From: GreenYes@no.address [mailto:GreenYes@no.address] On Behalf Of Jerry Powell
Sent: Monday, October 20, 2008 9:12 AM
To: greenyes@no.address
Subject: [GreenYes] Zero waste goals alone are not enough


Pat Franklin's recent posting both compliments and condemns the Oregon Bottle Bill Task Force for its recommendations.  As a Governor's appointee to that body, I suggest that Pat reconsider her criticism that the recommended 80 percent redemption rate in the Task Force's final report to the 2009 legislature doesn't represent zero waste for beverage containers.  Pat needs to do a little research before making such comments.


Too many zero waste advocates see a governmetally-adopted 100-percent no-waste goal as a major achievement.  In many cases, it is not.  I've seen way too many communities adopt such a zero waste goal, and then do absolutely nothing to try to acheive it.  Yet, in many of those communties, zero-waste advocates claim victory, when in fact, they are getting snookered.  Goals without programs are merely words.

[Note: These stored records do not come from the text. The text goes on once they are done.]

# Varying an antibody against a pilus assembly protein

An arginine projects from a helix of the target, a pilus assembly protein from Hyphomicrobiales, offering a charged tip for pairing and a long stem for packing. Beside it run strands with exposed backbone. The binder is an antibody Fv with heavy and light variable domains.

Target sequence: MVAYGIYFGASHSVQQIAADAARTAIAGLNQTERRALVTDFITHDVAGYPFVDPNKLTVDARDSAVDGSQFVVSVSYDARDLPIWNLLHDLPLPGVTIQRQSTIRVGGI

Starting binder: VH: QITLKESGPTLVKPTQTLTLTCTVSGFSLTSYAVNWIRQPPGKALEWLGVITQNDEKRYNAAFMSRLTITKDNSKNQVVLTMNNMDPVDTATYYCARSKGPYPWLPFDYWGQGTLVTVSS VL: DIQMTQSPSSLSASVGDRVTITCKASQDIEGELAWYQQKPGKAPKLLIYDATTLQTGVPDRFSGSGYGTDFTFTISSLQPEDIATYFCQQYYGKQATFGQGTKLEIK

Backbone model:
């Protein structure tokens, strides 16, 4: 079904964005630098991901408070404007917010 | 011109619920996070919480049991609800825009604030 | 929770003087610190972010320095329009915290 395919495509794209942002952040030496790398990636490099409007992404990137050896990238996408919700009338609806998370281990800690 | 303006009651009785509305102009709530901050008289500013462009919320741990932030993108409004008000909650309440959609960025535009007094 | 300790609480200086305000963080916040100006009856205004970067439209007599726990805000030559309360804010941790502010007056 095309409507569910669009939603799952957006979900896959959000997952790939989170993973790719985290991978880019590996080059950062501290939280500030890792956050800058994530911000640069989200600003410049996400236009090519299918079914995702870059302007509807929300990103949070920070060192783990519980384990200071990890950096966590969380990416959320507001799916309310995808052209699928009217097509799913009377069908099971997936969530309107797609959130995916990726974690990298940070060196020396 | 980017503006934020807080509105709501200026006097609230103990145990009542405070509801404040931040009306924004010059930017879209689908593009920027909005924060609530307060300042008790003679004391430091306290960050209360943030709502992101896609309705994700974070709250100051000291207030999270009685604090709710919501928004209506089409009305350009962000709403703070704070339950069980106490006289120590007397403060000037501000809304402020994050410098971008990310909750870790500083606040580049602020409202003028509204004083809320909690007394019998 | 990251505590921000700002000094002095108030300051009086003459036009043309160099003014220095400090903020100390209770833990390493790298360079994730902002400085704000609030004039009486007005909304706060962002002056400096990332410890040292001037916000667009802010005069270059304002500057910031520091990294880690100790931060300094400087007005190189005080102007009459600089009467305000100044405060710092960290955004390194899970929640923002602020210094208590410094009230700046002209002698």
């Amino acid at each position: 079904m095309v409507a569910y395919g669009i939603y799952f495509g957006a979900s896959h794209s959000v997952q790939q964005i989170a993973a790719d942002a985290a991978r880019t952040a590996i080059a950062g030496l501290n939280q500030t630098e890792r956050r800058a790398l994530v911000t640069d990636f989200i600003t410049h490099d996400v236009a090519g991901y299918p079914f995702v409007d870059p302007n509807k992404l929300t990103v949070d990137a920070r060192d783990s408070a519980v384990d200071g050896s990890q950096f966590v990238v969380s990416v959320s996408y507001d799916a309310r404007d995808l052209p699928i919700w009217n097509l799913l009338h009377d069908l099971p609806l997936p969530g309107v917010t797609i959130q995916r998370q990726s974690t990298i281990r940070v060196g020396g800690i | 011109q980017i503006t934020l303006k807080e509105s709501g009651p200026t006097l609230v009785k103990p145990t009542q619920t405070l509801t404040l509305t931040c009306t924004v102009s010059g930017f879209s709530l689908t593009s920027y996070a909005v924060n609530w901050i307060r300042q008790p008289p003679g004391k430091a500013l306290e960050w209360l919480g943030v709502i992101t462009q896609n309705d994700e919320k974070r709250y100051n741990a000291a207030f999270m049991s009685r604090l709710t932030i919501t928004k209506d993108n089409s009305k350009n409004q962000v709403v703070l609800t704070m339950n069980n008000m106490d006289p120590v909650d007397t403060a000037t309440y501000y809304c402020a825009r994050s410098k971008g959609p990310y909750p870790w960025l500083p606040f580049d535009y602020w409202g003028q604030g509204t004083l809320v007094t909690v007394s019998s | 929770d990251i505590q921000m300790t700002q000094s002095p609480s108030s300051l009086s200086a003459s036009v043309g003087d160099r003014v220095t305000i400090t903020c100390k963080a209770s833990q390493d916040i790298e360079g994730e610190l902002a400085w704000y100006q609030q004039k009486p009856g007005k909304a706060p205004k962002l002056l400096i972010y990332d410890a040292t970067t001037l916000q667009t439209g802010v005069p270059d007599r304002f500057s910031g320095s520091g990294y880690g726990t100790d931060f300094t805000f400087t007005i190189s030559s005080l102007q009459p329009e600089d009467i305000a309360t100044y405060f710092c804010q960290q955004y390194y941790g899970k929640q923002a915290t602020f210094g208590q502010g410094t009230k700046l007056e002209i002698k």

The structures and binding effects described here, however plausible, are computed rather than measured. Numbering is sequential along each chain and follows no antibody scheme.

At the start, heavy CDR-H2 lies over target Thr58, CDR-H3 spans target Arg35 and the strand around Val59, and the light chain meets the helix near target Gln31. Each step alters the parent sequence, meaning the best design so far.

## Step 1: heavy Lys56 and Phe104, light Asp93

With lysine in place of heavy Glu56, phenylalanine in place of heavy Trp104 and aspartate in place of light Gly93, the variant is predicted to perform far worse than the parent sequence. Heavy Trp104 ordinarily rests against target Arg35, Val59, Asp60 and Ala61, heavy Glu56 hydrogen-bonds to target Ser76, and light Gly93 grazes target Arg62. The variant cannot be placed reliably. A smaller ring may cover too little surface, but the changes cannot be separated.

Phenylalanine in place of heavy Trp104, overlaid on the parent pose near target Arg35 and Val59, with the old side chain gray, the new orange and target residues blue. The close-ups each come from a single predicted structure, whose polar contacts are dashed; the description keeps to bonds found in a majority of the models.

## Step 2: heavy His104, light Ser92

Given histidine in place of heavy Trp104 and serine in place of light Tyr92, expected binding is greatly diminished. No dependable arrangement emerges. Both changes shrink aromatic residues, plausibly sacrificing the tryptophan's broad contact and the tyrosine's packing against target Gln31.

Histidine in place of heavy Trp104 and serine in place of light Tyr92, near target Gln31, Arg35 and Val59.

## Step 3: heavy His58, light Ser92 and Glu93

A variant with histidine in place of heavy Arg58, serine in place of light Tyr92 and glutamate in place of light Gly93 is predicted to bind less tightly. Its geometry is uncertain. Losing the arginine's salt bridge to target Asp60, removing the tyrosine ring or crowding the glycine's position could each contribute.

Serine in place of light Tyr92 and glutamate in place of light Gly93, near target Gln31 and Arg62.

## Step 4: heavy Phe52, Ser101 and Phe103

In Oregon, we aim to raise the mandated redemption rate in steps towards zero beverage waste.  The plan is to attain the 80 percent goal, then raise it to 90 percent and require that this level be attained.  We'll then move it higher again.  That is a politically viable way of not getting snookered and to realistically attain zero waste.  In other words, we have a well-defined strategy to attain the goal, and not just have the goal by itself. 


I'd also encourage folks to read the Task Force's final report in which the beverage industry and grocers have agreed to fully fumd and manage the recovery system, at no cost to the consumer or taxpayer.  In other words, true product stewardship.